=== What you should do ===
Exactly the line that contains "Modeller: The pair" and the lines following it to the end of the data are to be reproduced, and nothing more.

Stored data entries:
---+---

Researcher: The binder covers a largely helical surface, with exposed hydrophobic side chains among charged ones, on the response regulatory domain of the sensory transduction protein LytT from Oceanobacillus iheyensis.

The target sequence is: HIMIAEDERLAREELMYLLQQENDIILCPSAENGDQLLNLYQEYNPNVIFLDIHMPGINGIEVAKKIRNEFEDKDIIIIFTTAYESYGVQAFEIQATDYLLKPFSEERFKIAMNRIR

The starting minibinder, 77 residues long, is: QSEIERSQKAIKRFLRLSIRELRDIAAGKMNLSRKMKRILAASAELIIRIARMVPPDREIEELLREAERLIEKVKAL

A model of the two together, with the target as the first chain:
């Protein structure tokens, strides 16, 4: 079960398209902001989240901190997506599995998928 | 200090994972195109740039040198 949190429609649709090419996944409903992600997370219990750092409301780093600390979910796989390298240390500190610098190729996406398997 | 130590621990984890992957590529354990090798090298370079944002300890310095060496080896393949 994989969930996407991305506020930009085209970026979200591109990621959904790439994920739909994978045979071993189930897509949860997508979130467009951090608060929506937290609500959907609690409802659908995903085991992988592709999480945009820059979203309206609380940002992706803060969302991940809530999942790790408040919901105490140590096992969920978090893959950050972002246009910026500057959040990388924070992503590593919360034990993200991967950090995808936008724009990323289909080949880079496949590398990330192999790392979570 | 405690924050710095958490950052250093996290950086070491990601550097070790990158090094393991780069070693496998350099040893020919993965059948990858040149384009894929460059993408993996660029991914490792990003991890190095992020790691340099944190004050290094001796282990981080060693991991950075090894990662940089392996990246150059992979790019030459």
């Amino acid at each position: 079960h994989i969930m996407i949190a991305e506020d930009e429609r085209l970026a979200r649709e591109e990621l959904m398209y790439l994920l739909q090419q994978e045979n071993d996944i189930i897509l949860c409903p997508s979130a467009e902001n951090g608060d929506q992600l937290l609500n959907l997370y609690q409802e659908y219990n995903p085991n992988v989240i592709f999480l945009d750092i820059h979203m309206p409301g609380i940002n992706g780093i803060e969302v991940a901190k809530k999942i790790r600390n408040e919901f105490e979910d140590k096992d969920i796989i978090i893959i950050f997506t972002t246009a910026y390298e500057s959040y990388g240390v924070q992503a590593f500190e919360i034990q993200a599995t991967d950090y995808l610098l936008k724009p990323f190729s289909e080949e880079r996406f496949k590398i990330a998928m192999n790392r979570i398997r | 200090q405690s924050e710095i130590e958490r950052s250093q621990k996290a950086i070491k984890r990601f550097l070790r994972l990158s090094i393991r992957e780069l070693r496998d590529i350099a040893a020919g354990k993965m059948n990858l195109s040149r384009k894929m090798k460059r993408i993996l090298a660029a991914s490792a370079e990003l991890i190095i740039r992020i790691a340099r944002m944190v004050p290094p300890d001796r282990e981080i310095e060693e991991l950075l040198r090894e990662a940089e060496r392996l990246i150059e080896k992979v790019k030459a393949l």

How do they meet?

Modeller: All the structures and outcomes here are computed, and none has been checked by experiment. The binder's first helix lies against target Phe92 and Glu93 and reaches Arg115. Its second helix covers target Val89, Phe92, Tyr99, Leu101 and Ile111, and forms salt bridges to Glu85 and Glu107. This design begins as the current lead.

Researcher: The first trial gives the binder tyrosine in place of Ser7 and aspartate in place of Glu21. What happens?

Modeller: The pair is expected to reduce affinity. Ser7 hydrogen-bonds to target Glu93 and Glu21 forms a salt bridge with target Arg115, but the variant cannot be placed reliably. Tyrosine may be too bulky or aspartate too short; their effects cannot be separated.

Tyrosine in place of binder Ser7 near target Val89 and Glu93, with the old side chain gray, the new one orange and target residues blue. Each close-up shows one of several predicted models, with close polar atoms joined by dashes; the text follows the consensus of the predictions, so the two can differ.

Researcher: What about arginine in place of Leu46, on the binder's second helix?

---+---

=== Exercise solution ===
Modeller: The pair is expected to reduce affinity. Ser7 hydrogen-bonds to target Glu93 and Glu21 forms a salt bridge with target Arg115, but the variant cannot be placed reliably. Tyrosine may be too bulky or aspartate too short; their effects cannot be separated.

Tyrosine in place of binder Ser7 near target Val89 and Glu93, with the old side chain gray, the new one orange and target residues blue. Each close-up shows one of several predicted models, with close polar atoms joined by dashes; the text follows the consensus of the predictions, so the two can differ.

Researcher: What about arginine in place of Leu46, on the binder's second helix?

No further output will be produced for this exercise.